Background and Objectives: The present study aimed to investigate whether single nucleotide polymorphisms (SNPs) in calcium voltage-gated channel subunit alpha1E (CACNA1E) are associated with sudden sensorineural hearing loss (SSNHL).

Subjects and Method: Eighty-one Korean SSNHL patients and 455 healthy subjects were selected from a single tertiary hospital. Human genomic DNA extracted from the peripheral blood samples and five exon regions of SNPs in CACNA1E were genotyped by direct sequencing.

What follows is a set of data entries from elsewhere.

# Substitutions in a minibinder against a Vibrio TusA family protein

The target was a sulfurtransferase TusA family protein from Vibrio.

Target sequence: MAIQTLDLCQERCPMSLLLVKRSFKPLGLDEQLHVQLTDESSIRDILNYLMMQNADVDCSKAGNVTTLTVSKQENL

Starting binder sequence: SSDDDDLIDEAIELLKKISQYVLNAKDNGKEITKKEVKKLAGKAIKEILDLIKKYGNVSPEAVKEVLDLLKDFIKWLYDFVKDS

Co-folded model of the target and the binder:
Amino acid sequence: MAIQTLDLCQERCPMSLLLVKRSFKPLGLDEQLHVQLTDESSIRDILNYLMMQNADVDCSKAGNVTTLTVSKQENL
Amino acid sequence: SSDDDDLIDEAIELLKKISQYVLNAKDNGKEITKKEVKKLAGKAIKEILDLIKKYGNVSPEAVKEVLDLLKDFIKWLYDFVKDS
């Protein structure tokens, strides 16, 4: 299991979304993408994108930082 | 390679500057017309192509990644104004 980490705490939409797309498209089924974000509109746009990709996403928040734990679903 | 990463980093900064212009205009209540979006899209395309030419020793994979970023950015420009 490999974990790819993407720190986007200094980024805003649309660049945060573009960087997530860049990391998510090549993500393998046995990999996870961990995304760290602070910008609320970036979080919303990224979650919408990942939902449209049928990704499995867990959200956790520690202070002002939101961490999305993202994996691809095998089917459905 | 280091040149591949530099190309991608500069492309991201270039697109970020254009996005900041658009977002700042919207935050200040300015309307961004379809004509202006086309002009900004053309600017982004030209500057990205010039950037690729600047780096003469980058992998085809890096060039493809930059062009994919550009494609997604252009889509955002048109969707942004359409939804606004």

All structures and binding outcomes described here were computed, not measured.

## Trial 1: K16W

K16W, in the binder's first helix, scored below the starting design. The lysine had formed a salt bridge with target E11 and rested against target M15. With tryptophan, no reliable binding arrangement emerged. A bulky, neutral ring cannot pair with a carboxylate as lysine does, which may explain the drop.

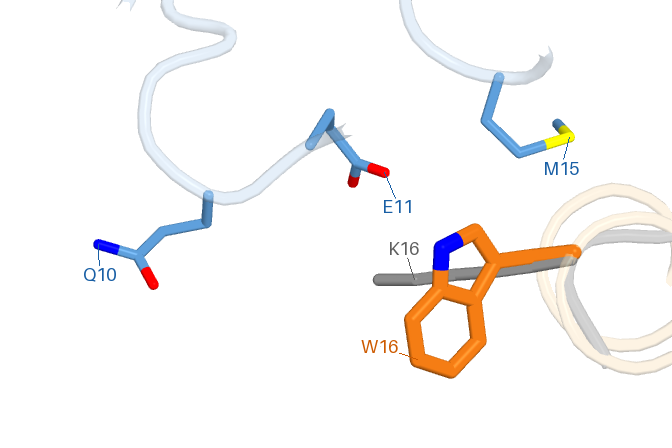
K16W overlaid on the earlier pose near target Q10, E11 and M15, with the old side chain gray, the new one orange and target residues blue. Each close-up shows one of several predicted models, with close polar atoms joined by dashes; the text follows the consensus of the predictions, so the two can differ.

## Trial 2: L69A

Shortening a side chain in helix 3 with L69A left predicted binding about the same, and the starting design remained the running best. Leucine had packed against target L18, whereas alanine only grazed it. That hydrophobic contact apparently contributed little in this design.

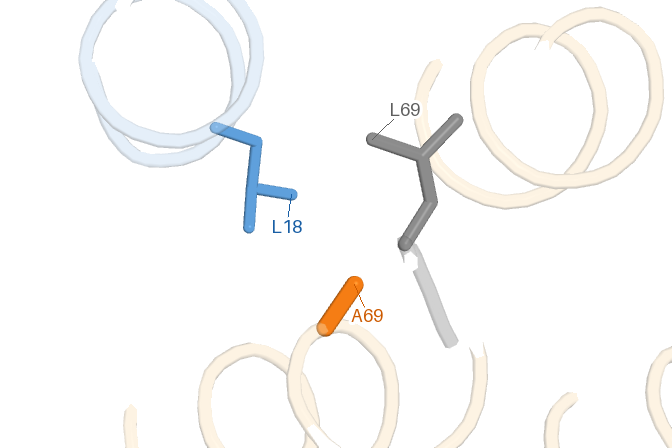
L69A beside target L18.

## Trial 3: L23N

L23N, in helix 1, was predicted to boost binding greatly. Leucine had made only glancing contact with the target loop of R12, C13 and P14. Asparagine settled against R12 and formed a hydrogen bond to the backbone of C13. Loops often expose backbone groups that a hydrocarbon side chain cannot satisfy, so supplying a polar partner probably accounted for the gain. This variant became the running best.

Results: In rs357737760, the A/T genotype was present with significantly higher frequency among the SSNHL patients than the T/T (p=0.0003) genotype. In rs34488539, the C/T genotype was present with significantly higher frequency among SSNHL patients than the C/C genotype (p=0.0003). In rs4652678, the C/T genotype was present with significantly higher frequency among the SSNHL patients than the T/T genotype (codominant model, p=0.0079) (dominant model, p=0.0027) (overdominant model, p=0.0021). In rs199930, the C/T genotype was present with significantly higher frequency among the SSNHL patients than the C/C genotype (codominant model, p=0.0081) (dominant model, p=0.0028) (overdominant model, p=0.0022). In rs704326, the A/A genotype was present with significantly lower frequency among the SSNHL patients than the G/G genotype (codominant model, p=0.0003) (recessive model, p=0.0001).

Conclusion: We found rs35737760, rs344488539, rs4652678 and rs199930 SNPs of CACNA1E to be highly associated with SSNHL. Only rs704326 SNP of CACNA1E is found with low association with SSNHL.